With tunnel widening greater than 16mm bilaterally, the patient requires TWO-STAGE revision as one-stage would result in inadequate bone stock for fixation and high risk of tunnel confluence. STAGE 1 includes: (1) Arthroscopic debridement of failed graft remnant and scar tissue; (2) Hardware removal - extract interference screws using trephines or reverse threaders, curette any bioabsorbable screw fragments; (3) Bone grafting of both tunnels - options include iliac crest autograft (gold standard for incorporation), femoral head allograft, or synthetic bone graft substitute. Pack tunnels densely with morselized graft, confirm fill on fluoroscopy; (4) Temporary stabilization with hinged knee brace; (5) Rehabilitation: Protected weight bearing, ROM exercises, maintain quadriceps strength. BETWEEN STAGES: Wait 3-6 months for bone graft incorporation. Monitor with CT at 3 months to confirm solid incorporation before proceeding. Assess clinical status - ROM, quadriceps function, any signs of infection. STAGE 2: Once CT confirms solid bone incorporation with normalized tunnel diameter, proceed with revision ACL reconstruction using contralateral BPTB autograft (preferred in young athlete). Drill new anatomic tunnels through incorporated bone graft. Consider ALL augmentation given revision setting and prior failure. Standard fixation with interference screws now feasible with restored bone stock. POST-OPERATIVE rehabilitation follows standard ACL protocol with return to sport criteria including isokinetic testing (greater than 90% LSI), hop testing, and psychological readiness - typically 9-12 months minimum.

CLINICAL SCENARIOStandard

CLINICAL PROMPT

"A 28-year-old female presents 3 years after ACL reconstruction. She has Grade 3 pivot shift, varus thrust gait, and dial test positive at 30 degrees. MRI shows intact but incompetent ACL graft. What is your comprehensive management plan?"

PRACTICAL APPROACH

This patient has the TRIPLE VARUS KNEE: (1) constitutional bone varus, (2) posterolateral corner (PLC) deficiency (positive dial test at 30°), and (3) varus thrust gait. This is a complex multiligament failure that requires comprehensive reconstruction and alignment correction. CLINICAL ASSESSMENT: Confirm PLC deficiency with dial test at 30° and 90° (positive at 30° only = isolated PLC), varus stress testing, reverse pivot shift.

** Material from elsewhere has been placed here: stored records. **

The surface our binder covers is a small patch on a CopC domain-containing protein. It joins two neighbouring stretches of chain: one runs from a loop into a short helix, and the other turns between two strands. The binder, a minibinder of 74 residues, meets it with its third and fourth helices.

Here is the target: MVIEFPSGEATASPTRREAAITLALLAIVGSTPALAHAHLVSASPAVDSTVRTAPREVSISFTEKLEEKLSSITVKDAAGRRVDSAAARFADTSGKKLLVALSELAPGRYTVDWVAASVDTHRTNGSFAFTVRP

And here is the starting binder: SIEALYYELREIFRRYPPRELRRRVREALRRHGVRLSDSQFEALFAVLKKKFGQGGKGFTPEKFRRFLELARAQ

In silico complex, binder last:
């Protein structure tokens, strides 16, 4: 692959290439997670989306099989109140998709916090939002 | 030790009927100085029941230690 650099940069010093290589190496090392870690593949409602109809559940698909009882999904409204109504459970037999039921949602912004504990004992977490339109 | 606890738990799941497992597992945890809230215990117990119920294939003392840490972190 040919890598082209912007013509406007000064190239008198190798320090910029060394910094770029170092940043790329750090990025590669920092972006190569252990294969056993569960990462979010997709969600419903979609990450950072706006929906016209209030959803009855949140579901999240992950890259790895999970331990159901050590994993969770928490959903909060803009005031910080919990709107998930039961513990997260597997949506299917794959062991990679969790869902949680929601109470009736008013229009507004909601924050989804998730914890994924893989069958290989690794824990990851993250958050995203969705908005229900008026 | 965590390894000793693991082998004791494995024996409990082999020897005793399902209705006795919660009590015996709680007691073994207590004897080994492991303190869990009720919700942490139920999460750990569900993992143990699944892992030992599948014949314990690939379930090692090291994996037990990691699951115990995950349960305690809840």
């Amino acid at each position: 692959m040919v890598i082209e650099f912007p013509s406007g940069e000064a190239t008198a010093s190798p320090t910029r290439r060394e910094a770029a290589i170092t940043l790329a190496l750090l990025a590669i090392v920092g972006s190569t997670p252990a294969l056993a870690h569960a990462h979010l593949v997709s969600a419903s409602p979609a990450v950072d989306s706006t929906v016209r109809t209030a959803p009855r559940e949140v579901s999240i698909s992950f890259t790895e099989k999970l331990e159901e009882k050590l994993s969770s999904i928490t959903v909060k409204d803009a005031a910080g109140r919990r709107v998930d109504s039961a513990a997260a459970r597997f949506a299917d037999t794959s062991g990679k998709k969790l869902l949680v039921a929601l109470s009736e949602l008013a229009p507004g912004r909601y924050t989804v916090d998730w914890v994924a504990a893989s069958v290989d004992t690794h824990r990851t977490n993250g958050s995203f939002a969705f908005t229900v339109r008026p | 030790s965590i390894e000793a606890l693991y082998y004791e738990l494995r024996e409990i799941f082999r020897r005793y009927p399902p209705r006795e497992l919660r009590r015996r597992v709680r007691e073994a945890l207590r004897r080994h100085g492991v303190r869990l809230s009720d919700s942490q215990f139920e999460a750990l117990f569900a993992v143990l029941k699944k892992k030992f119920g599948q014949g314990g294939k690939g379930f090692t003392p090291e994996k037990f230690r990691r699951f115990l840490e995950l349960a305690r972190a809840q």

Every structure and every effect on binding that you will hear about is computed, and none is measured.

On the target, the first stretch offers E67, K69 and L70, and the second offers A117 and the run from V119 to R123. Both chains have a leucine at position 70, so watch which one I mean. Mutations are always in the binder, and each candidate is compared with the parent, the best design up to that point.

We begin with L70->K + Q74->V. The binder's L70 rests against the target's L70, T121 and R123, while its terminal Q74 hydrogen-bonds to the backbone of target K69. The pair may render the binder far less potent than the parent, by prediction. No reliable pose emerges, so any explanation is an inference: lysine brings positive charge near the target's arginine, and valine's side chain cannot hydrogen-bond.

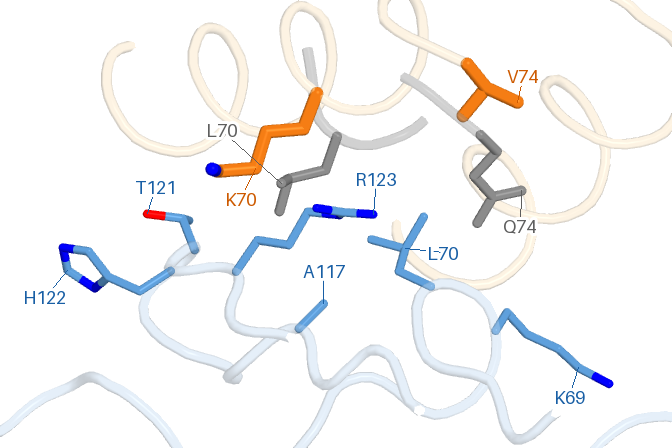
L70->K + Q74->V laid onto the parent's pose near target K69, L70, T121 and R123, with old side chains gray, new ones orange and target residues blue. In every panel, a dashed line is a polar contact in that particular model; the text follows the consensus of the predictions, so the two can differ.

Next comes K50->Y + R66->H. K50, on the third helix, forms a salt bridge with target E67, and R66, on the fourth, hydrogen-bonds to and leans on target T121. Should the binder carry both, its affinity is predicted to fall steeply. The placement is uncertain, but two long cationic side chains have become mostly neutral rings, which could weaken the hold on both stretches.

Assess ACL graft with Lachman, anterior drawer, pivot shift. Full limb alignment with standing long leg radiographs - measure mechanical axis deviation and weight-bearing line. CT for tunnel assessment. MRI for graft status, meniscal/cartilage assessment, PLC structures (LCL, popliteus, popliteofibular ligament). SURGICAL PLAN - This requires STAGED or CONCURRENT approach: STAGE 1/CONCURRENT: HIGH TIBIAL OSTEOTOMY (HTO) - Correct mechanical axis to neutral or slight overcorrection (62-65% of tibial width). Medial opening wedge technique preferred - allows concurrent procedures. This is ESSENTIAL because uncorrected varus will overload any ligament reconstruction. LIGAMENT RECONSTRUCTION: ACL revision with contralateral BPTB autograft. PLC reconstruction using Larson technique or modified LaPrade (reconstruct LCL, popliteus, popliteofibular ligament). Anterolateral ligament reconstruction given high-grade pivot shift and revision setting. TECHNICAL CONSIDERATIONS: If HTO concurrent, fix osteotomy first then perform arthroscopic ACL through same incision. PLC reconstruction through posterolateral approach - identify and protect peroneal nerve. Rehabilitation is prolonged - protect osteotomy and all reconstructions, brace 6 weeks, progressive weight bearing once osteotomy healed (8-12 weeks).